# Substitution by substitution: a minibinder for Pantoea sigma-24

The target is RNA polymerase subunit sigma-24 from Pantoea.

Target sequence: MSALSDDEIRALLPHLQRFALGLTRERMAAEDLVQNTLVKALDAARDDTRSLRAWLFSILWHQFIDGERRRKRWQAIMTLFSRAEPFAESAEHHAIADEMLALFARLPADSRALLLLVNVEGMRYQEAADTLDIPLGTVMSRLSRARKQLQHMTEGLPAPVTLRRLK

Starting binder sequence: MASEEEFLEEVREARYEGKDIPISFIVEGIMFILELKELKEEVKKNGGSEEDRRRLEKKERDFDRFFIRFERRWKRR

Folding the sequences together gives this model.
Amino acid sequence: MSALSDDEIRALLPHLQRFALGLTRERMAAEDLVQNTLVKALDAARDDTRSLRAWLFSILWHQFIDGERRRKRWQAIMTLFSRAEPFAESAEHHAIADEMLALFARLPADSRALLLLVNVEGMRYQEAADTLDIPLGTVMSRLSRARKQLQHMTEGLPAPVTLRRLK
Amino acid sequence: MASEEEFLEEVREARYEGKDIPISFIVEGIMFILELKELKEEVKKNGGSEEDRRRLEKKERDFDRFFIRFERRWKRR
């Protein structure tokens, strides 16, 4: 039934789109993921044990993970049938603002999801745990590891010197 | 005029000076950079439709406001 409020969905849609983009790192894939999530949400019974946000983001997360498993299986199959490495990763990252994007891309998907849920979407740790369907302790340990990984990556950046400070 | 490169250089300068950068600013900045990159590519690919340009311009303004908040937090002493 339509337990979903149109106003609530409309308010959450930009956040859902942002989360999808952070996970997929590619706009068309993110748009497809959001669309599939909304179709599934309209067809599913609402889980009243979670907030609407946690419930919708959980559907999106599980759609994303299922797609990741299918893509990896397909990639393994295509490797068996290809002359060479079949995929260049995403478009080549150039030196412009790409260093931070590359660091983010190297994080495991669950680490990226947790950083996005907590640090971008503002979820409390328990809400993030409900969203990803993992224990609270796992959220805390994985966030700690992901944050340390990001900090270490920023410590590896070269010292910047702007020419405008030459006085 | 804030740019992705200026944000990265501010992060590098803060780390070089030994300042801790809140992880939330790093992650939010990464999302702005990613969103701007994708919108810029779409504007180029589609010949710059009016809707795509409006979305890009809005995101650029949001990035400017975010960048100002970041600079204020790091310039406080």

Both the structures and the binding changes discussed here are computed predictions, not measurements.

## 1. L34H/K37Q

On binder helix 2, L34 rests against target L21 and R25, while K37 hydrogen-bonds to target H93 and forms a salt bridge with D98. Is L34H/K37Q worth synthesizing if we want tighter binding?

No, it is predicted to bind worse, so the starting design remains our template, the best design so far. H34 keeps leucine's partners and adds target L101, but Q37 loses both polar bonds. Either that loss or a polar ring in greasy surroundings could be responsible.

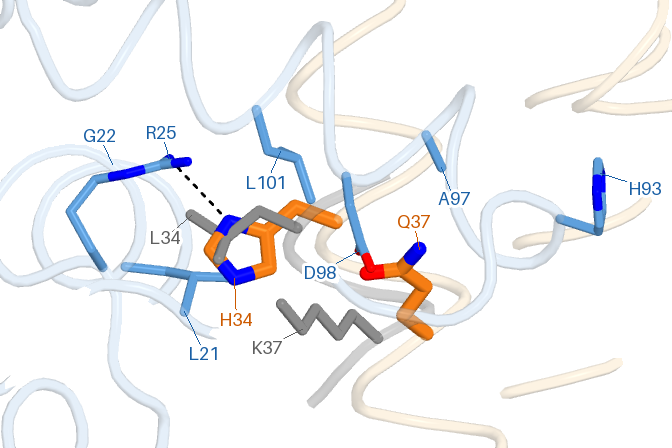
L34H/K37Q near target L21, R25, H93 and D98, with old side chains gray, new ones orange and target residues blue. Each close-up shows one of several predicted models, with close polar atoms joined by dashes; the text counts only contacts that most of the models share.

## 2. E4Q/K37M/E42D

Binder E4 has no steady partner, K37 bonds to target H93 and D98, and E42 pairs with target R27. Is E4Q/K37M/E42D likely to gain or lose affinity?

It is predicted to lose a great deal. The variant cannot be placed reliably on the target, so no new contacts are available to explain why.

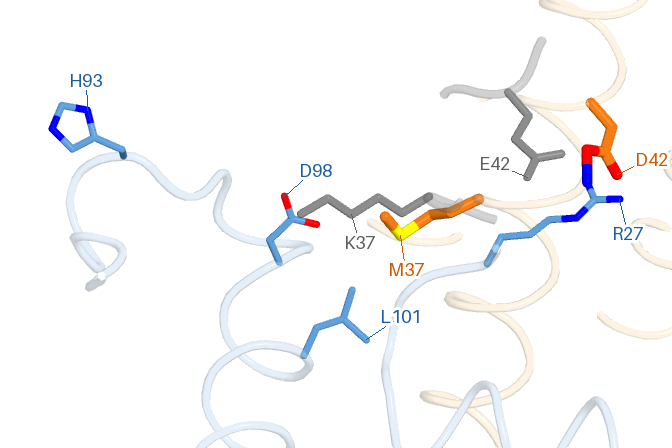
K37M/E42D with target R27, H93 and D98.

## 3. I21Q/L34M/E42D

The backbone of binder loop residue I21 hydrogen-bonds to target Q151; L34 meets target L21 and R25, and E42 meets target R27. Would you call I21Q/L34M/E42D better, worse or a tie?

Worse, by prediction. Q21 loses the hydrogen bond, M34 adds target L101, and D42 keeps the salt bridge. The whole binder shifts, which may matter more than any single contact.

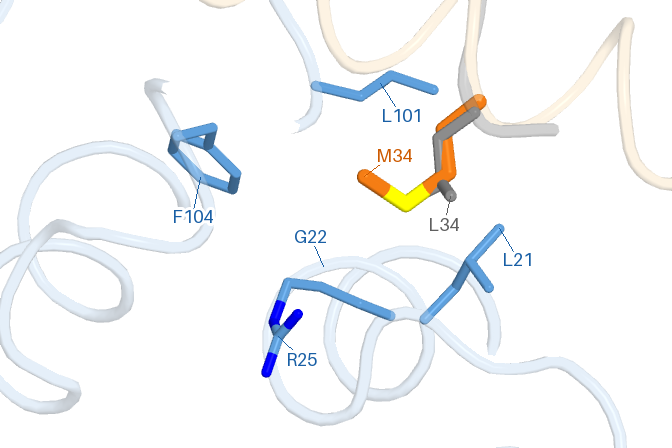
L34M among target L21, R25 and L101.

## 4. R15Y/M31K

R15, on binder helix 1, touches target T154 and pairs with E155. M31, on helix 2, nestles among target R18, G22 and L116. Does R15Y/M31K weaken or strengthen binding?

• • • •

● Activity: Your reply should hold exactly the lines from the line containing "It is predicted to lose" through the final line of the listing, and none of the pictures.

● Task output:
It is predicted to lose a great deal. The variant cannot be placed reliably on the target, so no new contacts are available to explain why.

K37M/E42D with target R27, H93 and D98.

## 3. I21Q/L34M/E42D

The backbone of binder loop residue I21 hydrogen-bonds to target Q151; L34 meets target L21 and R25, and E42 meets target R27. Would you call I21Q/L34M/E42D better, worse or a tie?

Worse, by prediction. Q21 loses the hydrogen bond, M34 adds target L101, and D42 keeps the salt bridge. The whole binder shifts, which may matter more than any single contact.

L34M among target L21, R25 and L101.

## 4. R15Y/M31K

R15, on binder helix 1, touches target T154 and pairs with E155. M31, on helix 2, nestles among target R18, G22 and L116. Does R15Y/M31K weaken or strengthen binding?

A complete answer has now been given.